Yes, this is becoming a pretty common modern industry pattern. We’ve often seen systems where transactional data is first written into PostgreSQL, and from there the data is transformed and moved into ClickHouse using CDC pipelines for analytics workloads. ClickHouse really shines when running large-scale scans and aggregations on top of huge datasets, while PostgreSQL continues handling the transactional side reliably. We’ve worked with similar setups ourselves and are seeing this architecture adopted more frequently now. If you’ve got any specific use case or architecture in mind, would love to discuss it further.
right, the usual split is postgres as the source of truth, then CDC or batch replication into ClickHouse for the read-heavy side. the part that usually decides whether it works well is freshness and join shape, not the brochure-level OLTP vs OLAP story.
exactly, the OLTP vs OLAP explanation is usually just the entry point into the discussion. In practice, freshness requirements, schema design, and query patterns end up driving most architectural decisions. We’ve especially seen join-heavy workloads become a key factor in deciding what gets denormalized before landing in ClickHouse versus what should remain in PostgreSQL.
right, and the cutoff is usually whether the join logic is stable enough to precompute, because once people start wanting low-latency ad hoc joins across changing dimensions, ClickHouse stops being the easy answer and Postgres earns its keep.
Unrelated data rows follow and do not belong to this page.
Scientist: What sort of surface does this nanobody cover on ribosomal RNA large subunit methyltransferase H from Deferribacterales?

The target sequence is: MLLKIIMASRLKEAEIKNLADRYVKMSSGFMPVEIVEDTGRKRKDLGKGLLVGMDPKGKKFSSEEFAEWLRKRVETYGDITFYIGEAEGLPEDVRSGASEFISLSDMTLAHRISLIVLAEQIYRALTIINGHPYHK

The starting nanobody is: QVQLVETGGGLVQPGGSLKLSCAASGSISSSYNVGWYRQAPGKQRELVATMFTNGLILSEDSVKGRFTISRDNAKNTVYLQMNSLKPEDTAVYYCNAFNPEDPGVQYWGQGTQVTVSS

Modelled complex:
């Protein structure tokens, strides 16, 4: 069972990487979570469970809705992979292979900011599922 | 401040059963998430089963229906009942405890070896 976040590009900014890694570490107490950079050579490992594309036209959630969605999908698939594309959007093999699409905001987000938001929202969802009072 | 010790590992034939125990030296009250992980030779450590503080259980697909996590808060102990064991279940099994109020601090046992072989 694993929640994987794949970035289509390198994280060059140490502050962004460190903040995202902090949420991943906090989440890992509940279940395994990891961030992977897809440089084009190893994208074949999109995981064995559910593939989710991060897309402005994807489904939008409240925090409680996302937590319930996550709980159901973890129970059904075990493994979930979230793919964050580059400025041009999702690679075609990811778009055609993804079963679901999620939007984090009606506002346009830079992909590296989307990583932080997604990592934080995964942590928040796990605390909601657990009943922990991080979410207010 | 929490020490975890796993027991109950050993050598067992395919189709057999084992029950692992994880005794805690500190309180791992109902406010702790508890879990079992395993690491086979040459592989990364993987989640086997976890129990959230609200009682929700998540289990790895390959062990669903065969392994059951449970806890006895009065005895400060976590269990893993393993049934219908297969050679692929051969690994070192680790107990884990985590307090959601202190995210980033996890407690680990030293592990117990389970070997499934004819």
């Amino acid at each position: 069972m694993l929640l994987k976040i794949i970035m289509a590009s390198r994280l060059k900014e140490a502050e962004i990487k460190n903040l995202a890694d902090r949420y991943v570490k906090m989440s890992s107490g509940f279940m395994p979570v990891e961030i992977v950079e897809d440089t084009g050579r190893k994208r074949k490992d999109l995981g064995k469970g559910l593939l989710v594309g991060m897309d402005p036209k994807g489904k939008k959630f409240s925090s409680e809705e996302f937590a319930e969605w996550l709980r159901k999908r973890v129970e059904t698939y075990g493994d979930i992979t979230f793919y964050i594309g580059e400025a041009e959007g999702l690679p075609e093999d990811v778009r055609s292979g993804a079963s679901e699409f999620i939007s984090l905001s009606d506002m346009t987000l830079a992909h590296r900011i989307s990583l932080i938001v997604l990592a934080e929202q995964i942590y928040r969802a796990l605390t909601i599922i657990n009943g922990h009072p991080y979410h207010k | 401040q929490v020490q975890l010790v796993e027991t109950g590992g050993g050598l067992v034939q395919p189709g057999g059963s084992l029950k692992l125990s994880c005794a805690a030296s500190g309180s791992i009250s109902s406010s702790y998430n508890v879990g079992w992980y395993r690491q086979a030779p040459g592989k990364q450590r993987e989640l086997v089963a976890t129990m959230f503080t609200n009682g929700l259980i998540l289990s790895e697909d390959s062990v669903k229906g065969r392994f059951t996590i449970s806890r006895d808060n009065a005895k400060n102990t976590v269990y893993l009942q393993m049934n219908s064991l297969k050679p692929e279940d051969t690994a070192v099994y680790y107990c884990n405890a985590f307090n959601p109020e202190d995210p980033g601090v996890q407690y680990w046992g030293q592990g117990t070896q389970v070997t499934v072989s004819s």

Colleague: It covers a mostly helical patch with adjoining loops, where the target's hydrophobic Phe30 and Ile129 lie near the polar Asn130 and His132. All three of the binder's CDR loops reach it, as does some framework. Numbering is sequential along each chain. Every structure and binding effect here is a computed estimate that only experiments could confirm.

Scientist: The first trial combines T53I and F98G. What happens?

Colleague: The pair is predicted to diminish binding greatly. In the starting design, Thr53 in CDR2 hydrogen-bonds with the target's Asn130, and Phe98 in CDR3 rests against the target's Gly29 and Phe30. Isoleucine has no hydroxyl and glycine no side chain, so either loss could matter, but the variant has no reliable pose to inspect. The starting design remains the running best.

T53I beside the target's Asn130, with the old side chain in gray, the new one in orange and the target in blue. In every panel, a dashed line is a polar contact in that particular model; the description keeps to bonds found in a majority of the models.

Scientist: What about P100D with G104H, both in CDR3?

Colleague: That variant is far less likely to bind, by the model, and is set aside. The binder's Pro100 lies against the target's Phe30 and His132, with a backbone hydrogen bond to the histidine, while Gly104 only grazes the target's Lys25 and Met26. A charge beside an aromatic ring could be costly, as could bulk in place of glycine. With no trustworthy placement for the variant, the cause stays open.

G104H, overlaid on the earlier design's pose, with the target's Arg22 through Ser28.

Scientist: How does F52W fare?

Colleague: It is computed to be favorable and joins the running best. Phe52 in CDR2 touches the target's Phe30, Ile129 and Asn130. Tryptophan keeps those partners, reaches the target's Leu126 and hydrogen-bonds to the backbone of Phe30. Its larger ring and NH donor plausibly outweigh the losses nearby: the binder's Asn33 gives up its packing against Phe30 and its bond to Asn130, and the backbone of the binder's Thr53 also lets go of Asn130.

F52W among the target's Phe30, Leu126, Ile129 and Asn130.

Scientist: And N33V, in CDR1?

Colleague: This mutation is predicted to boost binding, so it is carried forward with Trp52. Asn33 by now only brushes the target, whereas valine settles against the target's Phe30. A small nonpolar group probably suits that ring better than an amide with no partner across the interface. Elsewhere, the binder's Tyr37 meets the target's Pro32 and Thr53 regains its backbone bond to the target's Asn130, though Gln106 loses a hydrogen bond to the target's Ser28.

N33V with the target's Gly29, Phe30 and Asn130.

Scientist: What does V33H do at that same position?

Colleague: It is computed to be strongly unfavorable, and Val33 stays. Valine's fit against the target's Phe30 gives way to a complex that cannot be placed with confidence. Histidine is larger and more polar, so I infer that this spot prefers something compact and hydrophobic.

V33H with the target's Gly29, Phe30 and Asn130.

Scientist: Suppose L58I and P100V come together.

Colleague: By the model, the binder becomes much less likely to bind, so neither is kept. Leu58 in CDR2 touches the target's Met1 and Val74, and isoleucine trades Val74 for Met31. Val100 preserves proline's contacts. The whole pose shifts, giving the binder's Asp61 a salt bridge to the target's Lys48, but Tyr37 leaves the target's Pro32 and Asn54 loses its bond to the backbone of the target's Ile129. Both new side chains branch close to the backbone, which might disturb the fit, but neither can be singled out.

yess, once the workload starts demanding flexible low-latency joins on frequently changing dimensions, the modeling complexity can increase pretty quickly on the ClickHouse side. That tradeoff between precomputed analytics performance and relational flexibility is usually where the real architectural decisions begin.
yeah. the pain usually shows up first in dimension churn and backfills, not raw query speed. if the team is spending more time rebuilding materialized views and fixing denormalized history than answering questions, Postgres is doing the honest work.
yep, that’s where understanding the tradeoffs between systems really starts to matter. Choosing the right tool for the right workload plays a huge role, and that part often gets overlooked compared to just focusing on raw query performance.